Ser um canal de diálogo entre os ouvintes e as rádios do Sistema EBC. Com esse propósito foi criado há três anos o programa Rádio em Debate, resultado da parceria entre a Ouvidoria da Empresa Brasil de Comunicação e a Universidade de Brasília. Desde então, mais de 250 edições dos programas semanais foram produzidas e difundidas por jovens universitários, sob a coordenação do professor Fernando Oliveira Paulino.

A proposta inovadora se caracteriza pela mistura bem sucedida de programa de rádio, atendimento ao público, estágio profissional e reflexão sobre a comunicação pública. Pelos artigos, entrevistas e depoimentos apresentados nesta publicação podemos concluir que os objetivos foram plenamente alcançados.

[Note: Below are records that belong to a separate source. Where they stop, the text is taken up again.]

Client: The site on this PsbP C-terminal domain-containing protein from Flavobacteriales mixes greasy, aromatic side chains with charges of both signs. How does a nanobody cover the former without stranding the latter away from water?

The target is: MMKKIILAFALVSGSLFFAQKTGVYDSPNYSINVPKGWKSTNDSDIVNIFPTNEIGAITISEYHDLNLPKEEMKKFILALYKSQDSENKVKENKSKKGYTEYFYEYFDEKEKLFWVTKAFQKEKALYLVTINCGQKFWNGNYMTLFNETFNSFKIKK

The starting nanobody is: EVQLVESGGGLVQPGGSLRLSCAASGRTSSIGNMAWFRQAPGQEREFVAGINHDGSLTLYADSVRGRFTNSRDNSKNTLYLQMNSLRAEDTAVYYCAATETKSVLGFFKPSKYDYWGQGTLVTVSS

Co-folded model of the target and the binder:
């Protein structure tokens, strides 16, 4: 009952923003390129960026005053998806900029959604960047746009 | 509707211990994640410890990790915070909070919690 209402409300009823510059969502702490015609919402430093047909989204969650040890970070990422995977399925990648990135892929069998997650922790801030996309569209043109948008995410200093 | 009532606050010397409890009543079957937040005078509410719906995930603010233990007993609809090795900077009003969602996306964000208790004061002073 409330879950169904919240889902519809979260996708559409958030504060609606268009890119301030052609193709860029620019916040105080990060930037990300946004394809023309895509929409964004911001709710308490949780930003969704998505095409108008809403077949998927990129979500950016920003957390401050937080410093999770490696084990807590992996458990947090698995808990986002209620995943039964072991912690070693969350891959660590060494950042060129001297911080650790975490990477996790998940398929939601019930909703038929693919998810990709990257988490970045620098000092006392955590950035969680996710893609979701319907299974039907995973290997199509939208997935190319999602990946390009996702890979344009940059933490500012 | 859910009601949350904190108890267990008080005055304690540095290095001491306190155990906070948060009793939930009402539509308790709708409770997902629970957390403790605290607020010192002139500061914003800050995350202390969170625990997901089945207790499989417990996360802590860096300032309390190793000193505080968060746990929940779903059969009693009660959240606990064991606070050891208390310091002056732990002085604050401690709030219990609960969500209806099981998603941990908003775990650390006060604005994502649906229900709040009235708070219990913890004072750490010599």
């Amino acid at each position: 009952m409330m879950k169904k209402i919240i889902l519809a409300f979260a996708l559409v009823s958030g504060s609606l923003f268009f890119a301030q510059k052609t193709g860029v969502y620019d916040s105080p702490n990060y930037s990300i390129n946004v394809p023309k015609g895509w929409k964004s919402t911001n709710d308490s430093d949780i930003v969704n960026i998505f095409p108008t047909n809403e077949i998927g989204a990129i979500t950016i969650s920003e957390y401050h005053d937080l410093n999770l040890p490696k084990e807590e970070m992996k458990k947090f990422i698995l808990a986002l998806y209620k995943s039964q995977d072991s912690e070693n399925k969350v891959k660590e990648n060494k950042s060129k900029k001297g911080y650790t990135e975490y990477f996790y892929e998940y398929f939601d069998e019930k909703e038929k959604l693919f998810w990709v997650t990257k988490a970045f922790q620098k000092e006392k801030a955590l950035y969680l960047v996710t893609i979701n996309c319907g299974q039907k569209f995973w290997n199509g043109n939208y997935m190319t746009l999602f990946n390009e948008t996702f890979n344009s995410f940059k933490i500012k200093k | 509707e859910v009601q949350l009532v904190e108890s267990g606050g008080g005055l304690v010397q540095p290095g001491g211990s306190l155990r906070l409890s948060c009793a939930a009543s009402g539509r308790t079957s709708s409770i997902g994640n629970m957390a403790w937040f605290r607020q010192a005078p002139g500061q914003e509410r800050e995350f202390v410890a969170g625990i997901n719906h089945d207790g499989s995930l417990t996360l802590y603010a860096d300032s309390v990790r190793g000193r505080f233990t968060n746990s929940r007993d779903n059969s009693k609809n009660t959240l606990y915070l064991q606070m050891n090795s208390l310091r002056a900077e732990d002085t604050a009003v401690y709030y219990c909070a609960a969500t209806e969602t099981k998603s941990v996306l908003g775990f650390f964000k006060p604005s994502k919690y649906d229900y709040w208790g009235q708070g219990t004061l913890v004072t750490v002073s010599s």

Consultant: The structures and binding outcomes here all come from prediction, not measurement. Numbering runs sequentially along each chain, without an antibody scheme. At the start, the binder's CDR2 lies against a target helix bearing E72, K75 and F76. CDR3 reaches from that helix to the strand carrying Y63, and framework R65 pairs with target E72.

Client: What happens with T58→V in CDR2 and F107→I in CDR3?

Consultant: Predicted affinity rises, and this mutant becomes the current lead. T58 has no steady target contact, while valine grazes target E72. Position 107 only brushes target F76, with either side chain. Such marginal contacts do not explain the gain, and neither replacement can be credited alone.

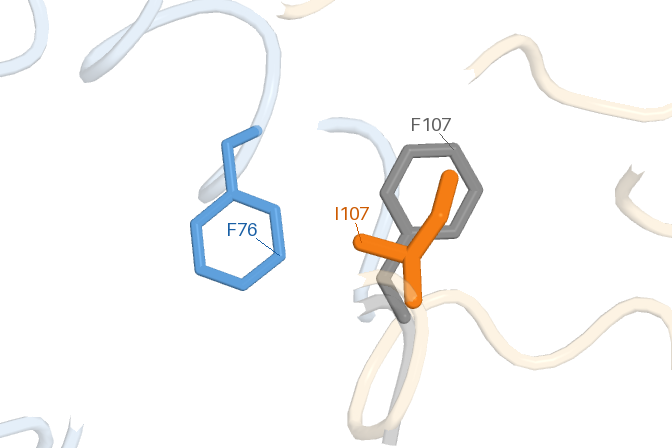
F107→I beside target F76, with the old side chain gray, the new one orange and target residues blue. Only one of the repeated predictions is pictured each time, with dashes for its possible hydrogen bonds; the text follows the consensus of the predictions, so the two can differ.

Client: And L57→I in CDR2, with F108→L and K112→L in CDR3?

A partir de manifestações dos ouvintes, uma pauta é produzida sempre com o objetivo de esclarecer o público sobre o trabalho desenvolvido. Os problemas, as dificuldades, os planos e estratégias de programação. Não se trata apenas de dar uma resposta, mas levar mais conhecimento sobre programas, emissoras e a comunicação pública.

Os responsáveis pela produção, programação e distribuição dos conteúdos, tanto por radiodifusão sonora, quanto pela internet, são entrevistados pelos estagiários para explicar como fazem seu trabalho, quais os princípios que o norteiam, os objetivos que busca e os resultados alcançados. Uma efetiva prestação de contas à sociedade.

Isso tudo com um esforço de linguagem adequada não só à Plataforma Rádio, mas ao perfil de cada veículo. Com a inserção de músicas, trechos de programas e efeitos sonoros para evitar que o programa destoe da grade de programação.

Com um ouvido voltado para o público e o outro para os produtores e programadores, a voz do programa Rádio em Debate equilibra os pontos de vista e consegue produzir uma reflexão que resulta em ação, seja com a correção de procedimentos, a decisão sobre investimentos ou a própria compreensão e esclarecimento dos ouvintes que passam a entender melhor os propósitos das emissoras.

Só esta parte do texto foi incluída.